Personal information
- Full name: John Barnett
- Born: 15 August 1975 (age 50)
- Original teams: Endeavour Hills / Hawthorn
- Height: 175 cm (5 ft 9 in)
- Weight: 75 kg (165 lb)

Playing career^{1}
- Years: Club / Games (Goals)
- 1994–1996: North Melbourne / 6 (4)
- 1997: Collingwood / 8 (4)
- Total:  / 14 (8)
- ^{1} Playing statistics correct to the end of 1997.

= John Barnett (Australian rules footballer) =

Australian rules footballer

John Barnett (born 15 August 1975) is a former Australian rules footballer who played with North Melbourne and Collingwood in the Australian Football League (AFL).

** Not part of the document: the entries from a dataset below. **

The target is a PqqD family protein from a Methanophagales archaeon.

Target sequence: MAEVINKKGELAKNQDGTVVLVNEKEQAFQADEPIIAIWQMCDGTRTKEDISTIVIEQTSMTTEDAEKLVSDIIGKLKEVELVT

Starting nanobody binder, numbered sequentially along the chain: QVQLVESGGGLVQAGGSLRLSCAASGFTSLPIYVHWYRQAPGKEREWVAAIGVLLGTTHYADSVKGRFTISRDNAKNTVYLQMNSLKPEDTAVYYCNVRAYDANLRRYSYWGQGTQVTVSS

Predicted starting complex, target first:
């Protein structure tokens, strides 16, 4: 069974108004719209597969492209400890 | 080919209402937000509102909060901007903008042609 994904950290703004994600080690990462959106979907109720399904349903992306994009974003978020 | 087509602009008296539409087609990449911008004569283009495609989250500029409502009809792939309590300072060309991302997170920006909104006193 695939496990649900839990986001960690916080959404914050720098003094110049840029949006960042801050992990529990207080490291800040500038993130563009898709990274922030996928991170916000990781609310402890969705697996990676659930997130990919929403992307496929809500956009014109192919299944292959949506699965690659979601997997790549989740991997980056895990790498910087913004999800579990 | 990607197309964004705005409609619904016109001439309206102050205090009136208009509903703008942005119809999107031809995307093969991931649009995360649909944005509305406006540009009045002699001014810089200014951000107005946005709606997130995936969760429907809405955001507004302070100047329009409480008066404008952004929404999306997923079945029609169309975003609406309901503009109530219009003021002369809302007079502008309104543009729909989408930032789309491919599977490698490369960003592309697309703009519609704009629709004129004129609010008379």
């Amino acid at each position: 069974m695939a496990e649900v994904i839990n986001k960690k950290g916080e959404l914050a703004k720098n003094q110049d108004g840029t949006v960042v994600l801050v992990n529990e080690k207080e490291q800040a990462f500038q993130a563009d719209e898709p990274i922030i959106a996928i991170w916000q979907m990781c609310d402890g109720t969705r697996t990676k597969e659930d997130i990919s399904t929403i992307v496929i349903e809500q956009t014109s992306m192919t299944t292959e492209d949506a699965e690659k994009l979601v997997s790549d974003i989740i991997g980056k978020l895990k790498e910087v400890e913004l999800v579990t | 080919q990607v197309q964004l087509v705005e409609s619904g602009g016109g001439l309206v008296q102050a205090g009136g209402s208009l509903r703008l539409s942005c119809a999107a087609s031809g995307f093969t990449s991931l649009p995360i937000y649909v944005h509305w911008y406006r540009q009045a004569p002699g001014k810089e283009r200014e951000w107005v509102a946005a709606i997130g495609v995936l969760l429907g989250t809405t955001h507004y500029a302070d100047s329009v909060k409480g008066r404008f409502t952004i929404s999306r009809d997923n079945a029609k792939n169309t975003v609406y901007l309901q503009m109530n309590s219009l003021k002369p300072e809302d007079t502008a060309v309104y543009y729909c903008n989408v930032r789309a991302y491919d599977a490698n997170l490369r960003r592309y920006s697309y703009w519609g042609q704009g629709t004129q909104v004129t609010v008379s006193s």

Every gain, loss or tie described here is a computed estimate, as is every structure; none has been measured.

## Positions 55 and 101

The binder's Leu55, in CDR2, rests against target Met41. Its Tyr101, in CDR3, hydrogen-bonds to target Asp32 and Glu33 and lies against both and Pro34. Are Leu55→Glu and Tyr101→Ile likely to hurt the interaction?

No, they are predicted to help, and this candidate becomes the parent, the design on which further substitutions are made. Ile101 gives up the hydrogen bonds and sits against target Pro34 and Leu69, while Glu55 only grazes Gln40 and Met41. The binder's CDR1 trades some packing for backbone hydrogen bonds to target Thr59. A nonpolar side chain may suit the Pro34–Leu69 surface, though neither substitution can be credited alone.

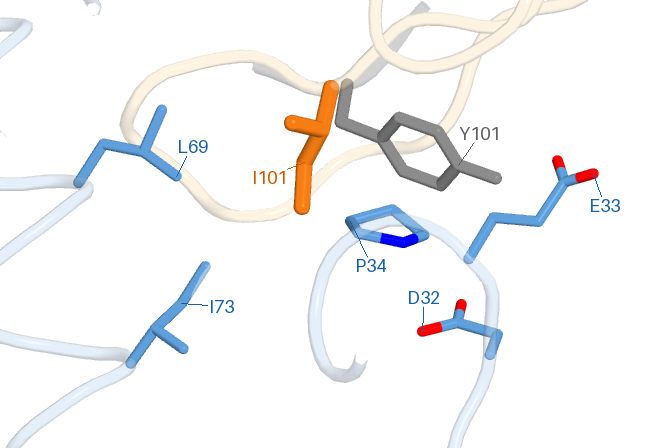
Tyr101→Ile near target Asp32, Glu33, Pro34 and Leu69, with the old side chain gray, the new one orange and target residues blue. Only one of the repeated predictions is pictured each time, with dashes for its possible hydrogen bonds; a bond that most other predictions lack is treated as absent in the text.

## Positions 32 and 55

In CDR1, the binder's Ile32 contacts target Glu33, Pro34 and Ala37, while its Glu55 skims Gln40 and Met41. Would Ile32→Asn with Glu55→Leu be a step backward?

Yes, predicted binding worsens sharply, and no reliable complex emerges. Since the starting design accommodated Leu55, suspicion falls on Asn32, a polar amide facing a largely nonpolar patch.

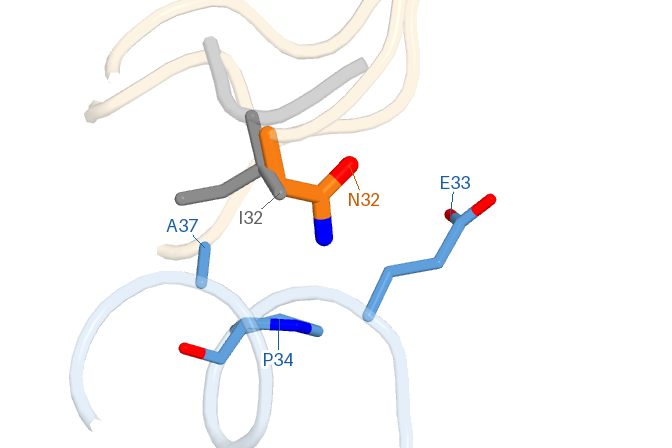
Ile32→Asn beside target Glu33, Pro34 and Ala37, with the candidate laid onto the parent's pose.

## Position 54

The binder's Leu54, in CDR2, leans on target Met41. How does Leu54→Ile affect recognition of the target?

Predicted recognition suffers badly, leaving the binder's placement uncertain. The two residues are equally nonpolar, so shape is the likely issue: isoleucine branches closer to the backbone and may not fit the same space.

Barnett played for Endeavour Hills and the Hawthorn Under 19s prior to joining North Melbourne. He had also appeared for Hawthorn in the 1992 Foster's Cup, the league's pre-season competition, when he was only 16. Hawthorn traded Barnett to North Melbourne during the 1993 AFL draft, in return for the 56th draft pick, which they used on Rayden Tallis.

A forward, he could only manage six appearances in his first two seasons and didn't play any games in 1996. He also failed to have an impact at Collingwood, who had acquired him in a trade.